Article in English | EMBASE | ID: covidwho-1467570

ABSTRACT

Background and Aim: The correlation between non-invasive fibrosis scores and histological liver fibrosis is well established. As the availability of FibroScan is limited in geographically isolated settings and those impacted by coronavirus disease 2019 (COVID-19), we aimed to demonstrate a correlation between FibroScan median liver stiffness readings of patients with metabolic-associated fatty liver disease (MAFLD) with aspartate aminotransferase (AST) to platelet ratio index (APRI), Fibrosis-4 (FIB-4) score, and Non-Alcoholic Fatty Liver Disease Fibrosis Score (NFS). Methods:We conducted a retrospective analysis over 2 years of patients referred to the hepatology service by primary care physicians with deranged liver function test results. Data were obtained from routine clinical investigations in electronic medical records at a single Australian tertiary referral center. Data collected included FibroScan liver stiffness measurements, age, body mass index, glycated hemoglobin level, albumin level, platelet count, AST level, and alanine aminotransferase (ALT) level.

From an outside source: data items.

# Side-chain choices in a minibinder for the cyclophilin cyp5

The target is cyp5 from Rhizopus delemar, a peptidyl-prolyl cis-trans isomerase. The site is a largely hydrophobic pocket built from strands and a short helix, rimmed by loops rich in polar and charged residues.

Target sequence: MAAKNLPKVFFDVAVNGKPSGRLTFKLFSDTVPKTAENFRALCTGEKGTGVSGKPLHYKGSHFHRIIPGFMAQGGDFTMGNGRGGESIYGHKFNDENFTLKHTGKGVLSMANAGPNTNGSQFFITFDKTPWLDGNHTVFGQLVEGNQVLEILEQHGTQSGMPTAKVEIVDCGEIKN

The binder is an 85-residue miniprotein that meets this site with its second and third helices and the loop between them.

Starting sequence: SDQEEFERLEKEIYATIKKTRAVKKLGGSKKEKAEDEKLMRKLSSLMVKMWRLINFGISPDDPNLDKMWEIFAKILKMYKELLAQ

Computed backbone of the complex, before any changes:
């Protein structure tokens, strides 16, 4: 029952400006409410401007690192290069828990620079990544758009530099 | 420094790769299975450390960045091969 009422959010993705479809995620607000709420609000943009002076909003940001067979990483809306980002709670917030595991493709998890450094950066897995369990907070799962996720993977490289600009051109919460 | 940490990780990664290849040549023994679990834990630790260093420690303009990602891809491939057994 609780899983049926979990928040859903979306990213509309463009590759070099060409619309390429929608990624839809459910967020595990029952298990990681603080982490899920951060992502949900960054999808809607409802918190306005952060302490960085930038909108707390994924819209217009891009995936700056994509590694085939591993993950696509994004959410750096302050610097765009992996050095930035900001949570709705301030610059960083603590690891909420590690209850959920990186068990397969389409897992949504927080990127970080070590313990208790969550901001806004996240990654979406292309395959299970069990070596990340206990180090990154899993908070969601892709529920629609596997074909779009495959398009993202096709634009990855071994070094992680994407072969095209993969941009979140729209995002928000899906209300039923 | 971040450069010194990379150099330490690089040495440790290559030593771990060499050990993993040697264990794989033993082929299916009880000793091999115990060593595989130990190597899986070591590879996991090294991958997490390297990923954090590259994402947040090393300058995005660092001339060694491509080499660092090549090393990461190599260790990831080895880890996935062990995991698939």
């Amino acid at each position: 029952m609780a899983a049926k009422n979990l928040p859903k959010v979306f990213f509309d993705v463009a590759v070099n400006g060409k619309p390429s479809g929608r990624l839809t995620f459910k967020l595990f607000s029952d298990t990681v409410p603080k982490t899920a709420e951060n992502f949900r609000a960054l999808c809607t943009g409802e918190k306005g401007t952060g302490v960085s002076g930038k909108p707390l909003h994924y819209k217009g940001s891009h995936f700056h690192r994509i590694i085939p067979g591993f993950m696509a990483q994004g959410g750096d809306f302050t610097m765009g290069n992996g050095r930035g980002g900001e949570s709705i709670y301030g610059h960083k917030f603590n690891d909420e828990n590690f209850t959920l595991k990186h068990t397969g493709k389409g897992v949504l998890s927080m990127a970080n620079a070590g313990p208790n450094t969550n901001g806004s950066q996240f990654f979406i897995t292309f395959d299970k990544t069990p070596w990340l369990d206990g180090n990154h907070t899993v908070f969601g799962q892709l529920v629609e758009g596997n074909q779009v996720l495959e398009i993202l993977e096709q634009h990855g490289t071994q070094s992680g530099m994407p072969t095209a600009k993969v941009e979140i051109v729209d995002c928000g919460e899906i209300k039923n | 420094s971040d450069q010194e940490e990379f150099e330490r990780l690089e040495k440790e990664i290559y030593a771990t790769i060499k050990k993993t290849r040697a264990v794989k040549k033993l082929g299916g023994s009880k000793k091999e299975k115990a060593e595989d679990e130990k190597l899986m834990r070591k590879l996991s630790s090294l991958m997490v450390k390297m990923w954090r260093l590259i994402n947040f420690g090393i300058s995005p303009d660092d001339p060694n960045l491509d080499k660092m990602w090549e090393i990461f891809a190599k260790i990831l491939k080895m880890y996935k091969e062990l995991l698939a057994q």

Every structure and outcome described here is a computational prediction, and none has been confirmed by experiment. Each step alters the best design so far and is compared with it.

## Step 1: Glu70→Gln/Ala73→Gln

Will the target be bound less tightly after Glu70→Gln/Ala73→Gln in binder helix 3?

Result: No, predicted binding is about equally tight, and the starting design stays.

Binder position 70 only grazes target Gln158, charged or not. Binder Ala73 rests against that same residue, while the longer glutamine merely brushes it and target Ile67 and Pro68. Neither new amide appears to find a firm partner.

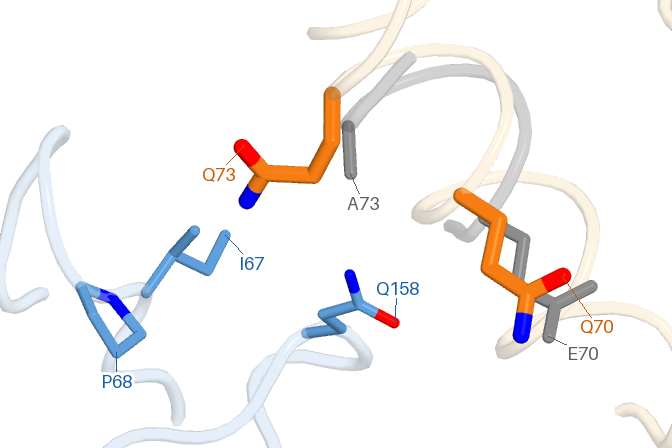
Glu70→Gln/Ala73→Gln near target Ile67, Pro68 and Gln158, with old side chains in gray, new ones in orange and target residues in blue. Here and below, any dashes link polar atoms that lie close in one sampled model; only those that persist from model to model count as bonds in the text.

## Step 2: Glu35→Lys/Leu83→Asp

The APRI, FIB-4, and NFS scores were calculated. Results: We identified 65 patients, all of whom proceeded to FibroScan and exclusion of causes other than MAFLD. Of the 65 patients, we found correlation between FibroScan and all non-invasive scores. However, as expected, there was an indirect relationship only with multiple outliers beyond the commonly used cut-offs for excluding advanced fibrosis (APRI < 0.5, FIB-4 < 1.45, NFS < -1.45). Of the 48 patients with an APRI score < 0.5, 41 (85.4%) had a FibroScan result of <8.0 kPa. Of the 54 patients with a FIB-4 score < 1.45, 47 (87%) had a FibroScan result of <8 kPa. Of the 43 patients with an NFS score < -1.454, 41 (95%) had a FibroScan result of <8 kPa (Fig. 1). Conclusion: Use of non-invasive measures of fibrosis is accurate for excluding advanced fibrosis in the population with MAFLD. Individual previously published cut-off values all correlate well with a FibroScan reading of <8 kPa;so much so that, when used together, they may be relied upon when FibroScan is unavailable. This has obvious indications in the Australian setting with regional and remote communities that have limited access to FibroScan. This is of particular value in helping to avoid hospital attendance amid the COVID-19 pandemic and is also of value in risk stratification in primary care.